这里出了纰漏,原本想要在后面补刀的蓝月将军无法分心只得放弃偷袭重新组阵,亡羊补牢。
只是似乎也不再有用,因为……孙匀已经到了。
这一到,原本僵持不下的局势瞬间扭转,孙匀带的士兵因为有过半是刻意留下,故而也有六万左右。

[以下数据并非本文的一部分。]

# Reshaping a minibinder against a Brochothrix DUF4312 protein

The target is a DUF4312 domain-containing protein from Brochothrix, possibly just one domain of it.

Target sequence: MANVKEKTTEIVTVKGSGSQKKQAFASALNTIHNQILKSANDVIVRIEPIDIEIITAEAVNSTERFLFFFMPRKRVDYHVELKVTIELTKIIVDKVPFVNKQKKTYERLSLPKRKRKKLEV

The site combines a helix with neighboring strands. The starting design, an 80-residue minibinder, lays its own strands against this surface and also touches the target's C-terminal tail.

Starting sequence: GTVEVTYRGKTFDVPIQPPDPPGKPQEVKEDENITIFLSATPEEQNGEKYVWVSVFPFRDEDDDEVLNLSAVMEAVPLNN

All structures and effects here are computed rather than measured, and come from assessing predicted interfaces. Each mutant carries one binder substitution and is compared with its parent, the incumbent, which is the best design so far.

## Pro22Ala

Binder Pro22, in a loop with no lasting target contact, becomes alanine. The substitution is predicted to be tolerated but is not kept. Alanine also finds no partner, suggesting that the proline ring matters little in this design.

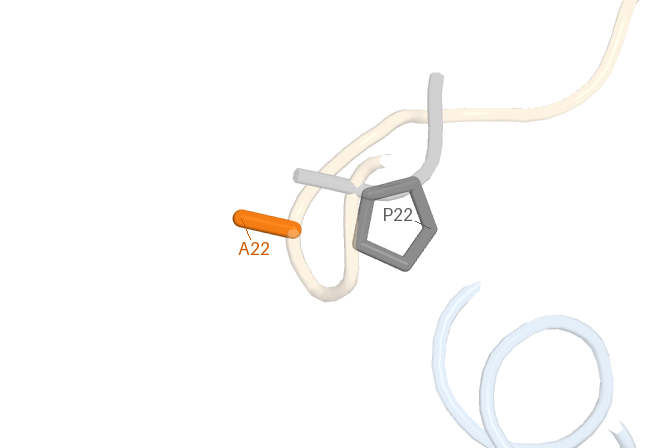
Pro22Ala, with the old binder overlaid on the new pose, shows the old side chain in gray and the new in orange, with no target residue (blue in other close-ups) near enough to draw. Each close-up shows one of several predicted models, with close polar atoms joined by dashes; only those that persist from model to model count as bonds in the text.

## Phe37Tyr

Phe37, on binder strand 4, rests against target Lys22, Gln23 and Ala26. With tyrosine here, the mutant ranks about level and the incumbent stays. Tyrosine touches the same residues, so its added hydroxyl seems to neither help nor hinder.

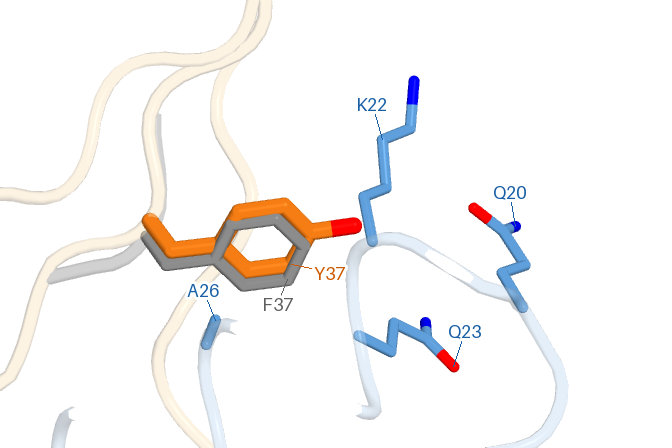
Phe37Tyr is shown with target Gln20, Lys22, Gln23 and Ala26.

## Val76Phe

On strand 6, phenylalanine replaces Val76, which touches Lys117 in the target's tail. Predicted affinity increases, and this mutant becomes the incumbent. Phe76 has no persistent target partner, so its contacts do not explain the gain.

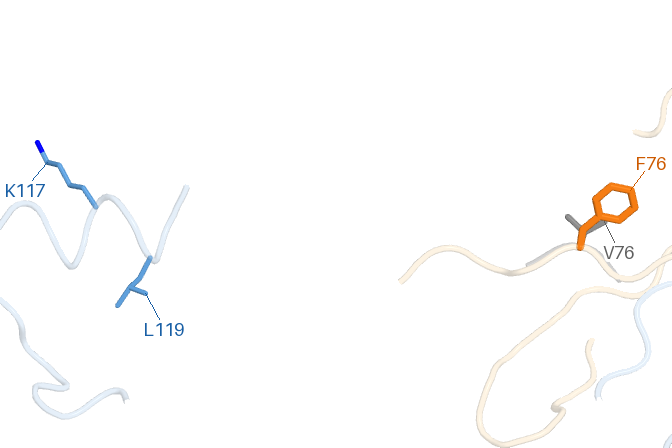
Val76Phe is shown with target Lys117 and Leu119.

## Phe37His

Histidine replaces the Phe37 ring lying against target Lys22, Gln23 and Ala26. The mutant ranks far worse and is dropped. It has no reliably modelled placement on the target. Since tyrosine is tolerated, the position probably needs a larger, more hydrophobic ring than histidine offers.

“这……云宸你!”云睿注意到这边,瞬间瞪大眼睛,阴沉沉一笑,出手更为毒辣,“好一出调虎离山,瓮中捉鳖。”
云宸无心恋战,一掌打在云睿胸口便退出十步之余。
孙匀过来正要说点什么场面话,云宸挥了挥手,看向萧笙歌。
她不知何故竟是只守不攻,这种情况最为拘束耗费体力,看方才那树林之中,怕是没少动用内力,若是往常定然无碍,可她现在这般就是超出身体承受范围。
看了几眼便再看不下去,飞身而去一掌击开宋琪瑶。
那一掌用了五成的力,宋琪瑶就如断线风筝一般摔了出去,口吐鲜血昏迷过去。
萧笙歌见宋琪瑶已经昏睡过去,一直强撑着的身体便似是抽干了气力一般落下。
云宸瞳孔一缩,伸出手稳当当接住从空中落下的人儿,“小笙歌?”
“无碍,只是有些累。”刚说完便气血上涌,想忍下吼间的铁锈味,但似乎并没有什么用,醒目的血液从唇角溢出。
云宸收紧抱着她的手臂,双眸有些诡异的猩红,萧笙歌见他有异,暗叫不好,“你别伤她……”
只是话还没说完,眼前就是一黑。